▶ _Task to carry out_
Copy out lines with the word "GDKLKEKIRKAYKKAKKDFDDFSKSHDKFEEVVEKNKDNPDSPEAKKEREKARKNVVKKLEKFVKSHDDYEKEQARYLPKNTNVLVAFAPS" from the material that follows.

▶ _Records shown_

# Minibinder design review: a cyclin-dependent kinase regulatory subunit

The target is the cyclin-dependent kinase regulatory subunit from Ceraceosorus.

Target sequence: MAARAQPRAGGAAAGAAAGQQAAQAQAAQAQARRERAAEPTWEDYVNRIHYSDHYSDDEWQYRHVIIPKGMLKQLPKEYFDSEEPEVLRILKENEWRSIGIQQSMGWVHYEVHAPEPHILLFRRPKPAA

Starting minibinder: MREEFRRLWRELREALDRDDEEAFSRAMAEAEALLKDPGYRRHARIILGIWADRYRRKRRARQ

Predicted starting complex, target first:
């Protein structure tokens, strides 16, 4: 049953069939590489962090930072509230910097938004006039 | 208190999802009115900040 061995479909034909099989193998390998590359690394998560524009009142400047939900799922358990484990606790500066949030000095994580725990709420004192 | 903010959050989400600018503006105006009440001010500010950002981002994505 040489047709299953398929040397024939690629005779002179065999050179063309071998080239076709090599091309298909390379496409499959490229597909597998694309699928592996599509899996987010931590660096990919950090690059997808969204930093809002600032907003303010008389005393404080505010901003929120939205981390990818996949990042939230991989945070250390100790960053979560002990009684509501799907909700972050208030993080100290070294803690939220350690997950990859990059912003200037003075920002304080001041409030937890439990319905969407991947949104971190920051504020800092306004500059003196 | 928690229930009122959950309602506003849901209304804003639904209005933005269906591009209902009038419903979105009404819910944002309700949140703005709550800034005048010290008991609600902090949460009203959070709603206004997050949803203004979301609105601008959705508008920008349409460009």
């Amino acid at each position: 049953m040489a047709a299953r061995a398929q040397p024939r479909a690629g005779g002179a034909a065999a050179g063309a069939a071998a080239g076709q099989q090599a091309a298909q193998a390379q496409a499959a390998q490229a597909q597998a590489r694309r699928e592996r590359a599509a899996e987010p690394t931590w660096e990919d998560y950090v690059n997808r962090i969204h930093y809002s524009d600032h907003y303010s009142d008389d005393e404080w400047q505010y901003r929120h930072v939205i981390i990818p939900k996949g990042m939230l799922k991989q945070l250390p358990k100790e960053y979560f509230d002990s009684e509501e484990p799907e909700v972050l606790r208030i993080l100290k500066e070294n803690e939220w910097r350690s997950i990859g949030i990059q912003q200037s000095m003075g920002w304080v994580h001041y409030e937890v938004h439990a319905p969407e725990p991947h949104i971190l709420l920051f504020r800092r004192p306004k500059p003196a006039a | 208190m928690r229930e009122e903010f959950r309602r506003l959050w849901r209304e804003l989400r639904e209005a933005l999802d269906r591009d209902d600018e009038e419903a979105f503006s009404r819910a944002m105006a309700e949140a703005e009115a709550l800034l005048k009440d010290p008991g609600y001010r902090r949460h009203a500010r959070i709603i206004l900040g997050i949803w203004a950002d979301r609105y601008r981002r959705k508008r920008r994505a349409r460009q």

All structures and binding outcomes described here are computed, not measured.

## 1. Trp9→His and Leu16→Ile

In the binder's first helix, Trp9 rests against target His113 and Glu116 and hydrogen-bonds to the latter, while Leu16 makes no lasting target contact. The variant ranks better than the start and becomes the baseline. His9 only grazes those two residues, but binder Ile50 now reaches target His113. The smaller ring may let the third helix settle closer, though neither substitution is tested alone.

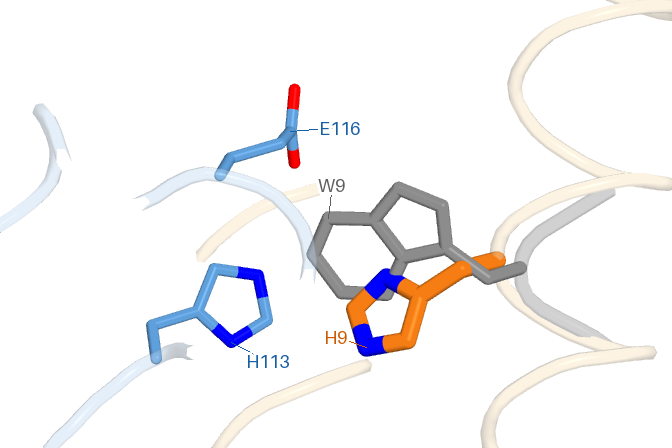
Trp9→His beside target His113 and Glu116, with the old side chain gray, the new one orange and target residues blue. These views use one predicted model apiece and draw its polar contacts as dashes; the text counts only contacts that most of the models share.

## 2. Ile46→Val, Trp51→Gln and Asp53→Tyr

...

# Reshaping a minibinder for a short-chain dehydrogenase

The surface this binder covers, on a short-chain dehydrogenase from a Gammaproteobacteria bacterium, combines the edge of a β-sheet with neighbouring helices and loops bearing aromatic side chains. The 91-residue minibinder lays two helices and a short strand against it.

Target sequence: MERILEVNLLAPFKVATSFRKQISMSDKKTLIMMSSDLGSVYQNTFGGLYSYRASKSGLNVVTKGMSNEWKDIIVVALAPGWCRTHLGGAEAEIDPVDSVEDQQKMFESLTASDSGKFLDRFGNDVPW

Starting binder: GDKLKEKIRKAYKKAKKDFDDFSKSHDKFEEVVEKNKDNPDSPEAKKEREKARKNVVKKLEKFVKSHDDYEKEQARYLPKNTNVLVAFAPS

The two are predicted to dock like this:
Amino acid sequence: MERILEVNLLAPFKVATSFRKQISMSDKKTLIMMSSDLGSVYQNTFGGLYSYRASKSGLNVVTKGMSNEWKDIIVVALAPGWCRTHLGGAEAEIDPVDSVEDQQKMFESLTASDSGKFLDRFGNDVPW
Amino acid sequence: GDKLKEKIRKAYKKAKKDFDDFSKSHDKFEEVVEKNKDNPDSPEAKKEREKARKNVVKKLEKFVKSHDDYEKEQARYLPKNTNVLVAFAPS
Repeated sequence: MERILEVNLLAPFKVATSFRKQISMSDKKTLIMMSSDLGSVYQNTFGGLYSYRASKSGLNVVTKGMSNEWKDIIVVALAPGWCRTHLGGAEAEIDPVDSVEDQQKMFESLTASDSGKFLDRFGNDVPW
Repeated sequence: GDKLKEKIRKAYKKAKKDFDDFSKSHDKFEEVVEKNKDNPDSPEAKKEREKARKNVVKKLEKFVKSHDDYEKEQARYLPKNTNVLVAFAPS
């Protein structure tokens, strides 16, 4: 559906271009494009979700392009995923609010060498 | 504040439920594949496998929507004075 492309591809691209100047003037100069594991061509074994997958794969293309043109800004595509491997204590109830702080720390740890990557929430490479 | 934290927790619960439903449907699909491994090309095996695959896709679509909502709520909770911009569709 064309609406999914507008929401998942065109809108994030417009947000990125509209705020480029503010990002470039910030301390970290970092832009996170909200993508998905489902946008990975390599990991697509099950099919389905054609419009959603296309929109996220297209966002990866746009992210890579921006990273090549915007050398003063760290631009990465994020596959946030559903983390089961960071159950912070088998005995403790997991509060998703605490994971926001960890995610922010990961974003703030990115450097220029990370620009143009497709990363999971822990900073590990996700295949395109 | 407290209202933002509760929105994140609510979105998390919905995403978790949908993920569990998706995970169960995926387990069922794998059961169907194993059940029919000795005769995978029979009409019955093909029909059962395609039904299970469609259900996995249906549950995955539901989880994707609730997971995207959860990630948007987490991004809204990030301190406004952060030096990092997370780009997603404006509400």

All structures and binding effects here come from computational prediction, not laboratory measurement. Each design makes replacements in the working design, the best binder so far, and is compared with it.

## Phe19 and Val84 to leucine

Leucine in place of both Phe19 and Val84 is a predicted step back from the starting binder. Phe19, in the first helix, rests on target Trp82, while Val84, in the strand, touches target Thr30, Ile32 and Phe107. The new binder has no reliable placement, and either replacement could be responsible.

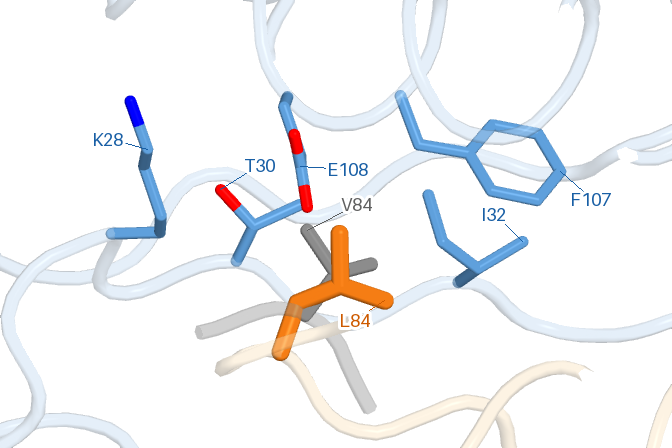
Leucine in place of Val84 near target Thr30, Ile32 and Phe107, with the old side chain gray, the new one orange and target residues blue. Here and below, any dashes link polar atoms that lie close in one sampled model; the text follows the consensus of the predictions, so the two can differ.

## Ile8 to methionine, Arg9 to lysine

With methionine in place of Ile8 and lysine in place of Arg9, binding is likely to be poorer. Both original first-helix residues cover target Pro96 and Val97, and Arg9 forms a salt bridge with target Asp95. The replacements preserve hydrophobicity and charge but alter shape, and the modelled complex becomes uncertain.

▶ _Finished exercise_
Starting binder: GDKLKEKIRKAYKKAKKDFDDFSKSHDKFEEVVEKNKDNPDSPEAKKEREKARKNVVKKLEKFVKSHDDYEKEQARYLPKNTNVLVAFAPS
Amino acid sequence: GDKLKEKIRKAYKKAKKDFDDFSKSHDKFEEVVEKNKDNPDSPEAKKEREKARKNVVKKLEKFVKSHDDYEKEQARYLPKNTNVLVAFAPS
Repeated sequence: GDKLKEKIRKAYKKAKKDFDDFSKSHDKFEEVVEKNKDNPDSPEAKKEREKARKNVVKKLEKFVKSHDDYEKEQARYLPKNTNVLVAFAPS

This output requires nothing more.